> _YOUR ASSIGNMENT_: The records below are to be copied exactly, with their pictures left out.

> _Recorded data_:
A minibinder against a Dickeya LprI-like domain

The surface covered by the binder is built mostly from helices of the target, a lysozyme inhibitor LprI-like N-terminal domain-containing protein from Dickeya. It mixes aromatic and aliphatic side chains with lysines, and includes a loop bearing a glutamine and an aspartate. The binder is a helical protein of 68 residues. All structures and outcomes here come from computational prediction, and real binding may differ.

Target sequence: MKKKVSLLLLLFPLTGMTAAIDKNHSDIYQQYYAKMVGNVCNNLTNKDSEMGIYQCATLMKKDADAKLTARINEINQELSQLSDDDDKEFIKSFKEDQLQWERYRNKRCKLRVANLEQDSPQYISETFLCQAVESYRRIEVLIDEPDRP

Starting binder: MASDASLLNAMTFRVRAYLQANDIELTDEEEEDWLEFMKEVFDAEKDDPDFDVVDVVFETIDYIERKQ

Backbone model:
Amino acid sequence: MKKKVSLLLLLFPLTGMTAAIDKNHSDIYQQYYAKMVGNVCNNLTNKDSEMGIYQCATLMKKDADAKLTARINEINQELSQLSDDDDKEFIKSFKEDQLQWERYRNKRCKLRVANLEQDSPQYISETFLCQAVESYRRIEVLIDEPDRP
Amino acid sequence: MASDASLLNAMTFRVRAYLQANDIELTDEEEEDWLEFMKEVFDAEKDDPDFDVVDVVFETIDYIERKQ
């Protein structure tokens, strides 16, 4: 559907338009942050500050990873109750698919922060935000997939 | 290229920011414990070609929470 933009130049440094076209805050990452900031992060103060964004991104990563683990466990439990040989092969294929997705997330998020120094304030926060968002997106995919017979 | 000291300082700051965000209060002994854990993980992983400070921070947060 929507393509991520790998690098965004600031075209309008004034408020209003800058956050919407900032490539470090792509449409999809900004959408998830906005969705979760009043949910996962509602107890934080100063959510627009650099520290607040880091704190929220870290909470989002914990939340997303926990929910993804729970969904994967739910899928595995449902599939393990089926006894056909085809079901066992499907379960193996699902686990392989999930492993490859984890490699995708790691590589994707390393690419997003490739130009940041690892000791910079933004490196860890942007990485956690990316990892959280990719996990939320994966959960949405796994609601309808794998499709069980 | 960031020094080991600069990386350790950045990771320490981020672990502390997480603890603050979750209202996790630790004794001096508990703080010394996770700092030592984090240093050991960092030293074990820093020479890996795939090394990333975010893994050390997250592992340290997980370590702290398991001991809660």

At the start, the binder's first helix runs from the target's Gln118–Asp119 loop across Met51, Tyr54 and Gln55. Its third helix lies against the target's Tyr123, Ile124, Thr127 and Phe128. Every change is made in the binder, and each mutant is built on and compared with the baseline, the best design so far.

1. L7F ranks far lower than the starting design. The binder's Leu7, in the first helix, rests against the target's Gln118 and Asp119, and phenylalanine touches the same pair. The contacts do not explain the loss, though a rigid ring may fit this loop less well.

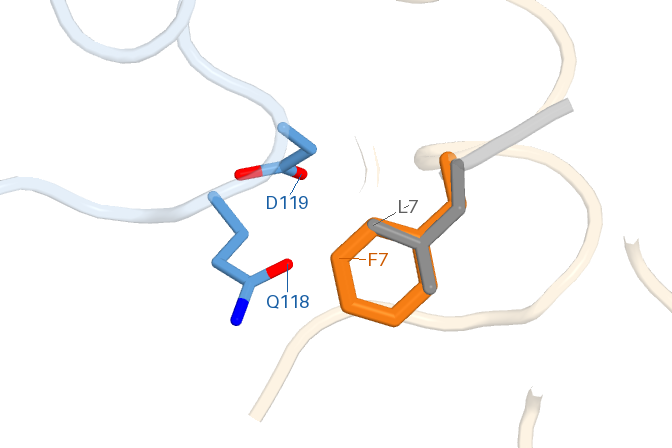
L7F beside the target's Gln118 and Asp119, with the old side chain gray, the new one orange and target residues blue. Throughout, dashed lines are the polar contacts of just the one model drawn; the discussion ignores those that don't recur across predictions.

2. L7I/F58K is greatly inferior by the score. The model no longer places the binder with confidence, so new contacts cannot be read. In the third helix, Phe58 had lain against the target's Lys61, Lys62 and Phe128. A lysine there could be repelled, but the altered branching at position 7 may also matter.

> _TASK ANSWER_:
A minibinder against a Dickeya LprI-like domain

The surface covered by the binder is built mostly from helices of the target, a lysozyme inhibitor LprI-like N-terminal domain-containing protein from Dickeya. It mixes aromatic and aliphatic side chains with lysines, and includes a loop bearing a glutamine and an aspartate. The binder is a helical protein of 68 residues. All structures and outcomes here come from computational prediction, and real binding may differ.

Target sequence: MKKKVSLLLLLFPLTGMTAAIDKNHSDIYQQYYAKMVGNVCNNLTNKDSEMGIYQCATLMKKDADAKLTARINEINQELSQLSDDDDKEFIKSFKEDQLQWERYRNKRCKLRVANLEQDSPQYISETFLCQAVESYRRIEVLIDEPDRP

Starting binder: MASDASLLNAMTFRVRAYLQANDIELTDEEEEDWLEFMKEVFDAEKDDPDFDVVDVVFETIDYIERKQ

Backbone model:
Amino acid sequence: MKKKVSLLLLLFPLTGMTAAIDKNHSDIYQQYYAKMVGNVCNNLTNKDSEMGIYQCATLMKKDADAKLTARINEINQELSQLSDDDDKEFIKSFKEDQLQWERYRNKRCKLRVANLEQDSPQYISETFLCQAVESYRRIEVLIDEPDRP
Amino acid sequence: MASDASLLNAMTFRVRAYLQANDIELTDEEEEDWLEFMKEVFDAEKDDPDFDVVDVVFETIDYIERKQ
């Protein structure tokens, strides 16, 4: 559907338009942050500050990873109750698919922060935000997939 | 290229920011414990070609929470 933009130049440094076209805050990452900031992060103060964004991104990563683990466990439990040989092969294929997705997330998020120094304030926060968002997106995919017979 | 000291300082700051965000209060002994854990993980992983400070921070947060 929507393509991520790998690098965004600031075209309008004034408020209003800058956050919407900032490539470090792509449409999809900004959408998830906005969705979760009043949910996962509602107890934080100063959510627009650099520290607040880091704190929220870290909470989002914990939340997303926990929910993804729970969904994967739910899928595995449902599939393990089926006894056909085809079901066992499907379960193996699902686990392989999930492993490859984890490699995708790691590589994707390393690419997003490739130009940041690892000791910079933004490196860890942007990485956690990316990892959280990719996990939320994966959960949405796994609601309808794998499709069980 | 960031020094080991600069990386350790950045990771320490981020672990502390997480603890603050979750209202996790630790004794001096508990703080010394996770700092030592984090240093050991960092030293074990820093020479890996795939090394990333975010893994050390997250592992340290997980370590702290398991001991809660």

At the start, the binder's first helix runs from the target's Gln118–Asp119 loop across Met51, Tyr54 and Gln55. Its third helix lies against the target's Tyr123, Ile124, Thr127 and Phe128. Every change is made in the binder, and each mutant is built on and compared with the baseline, the best design so far.

1. L7F ranks far lower than the starting design. The binder's Leu7, in the first helix, rests against the target's Gln118 and Asp119, and phenylalanine touches the same pair. The contacts do not explain the loss, though a rigid ring may fit this loop less well.

L7F beside the target's Gln118 and Asp119, with the old side chain gray, the new one orange and target residues blue. Throughout, dashed lines are the polar contacts of just the one model drawn; the discussion ignores those that don't recur across predictions.

2. L7I/F58K is greatly inferior by the score. The model no longer places the binder with confidence, so new contacts cannot be read. In the third helix, Phe58 had lain against the target's Lys61, Lys62 and Phe128. A lysine there could be repelled, but the altered branching at position 7 may also matter.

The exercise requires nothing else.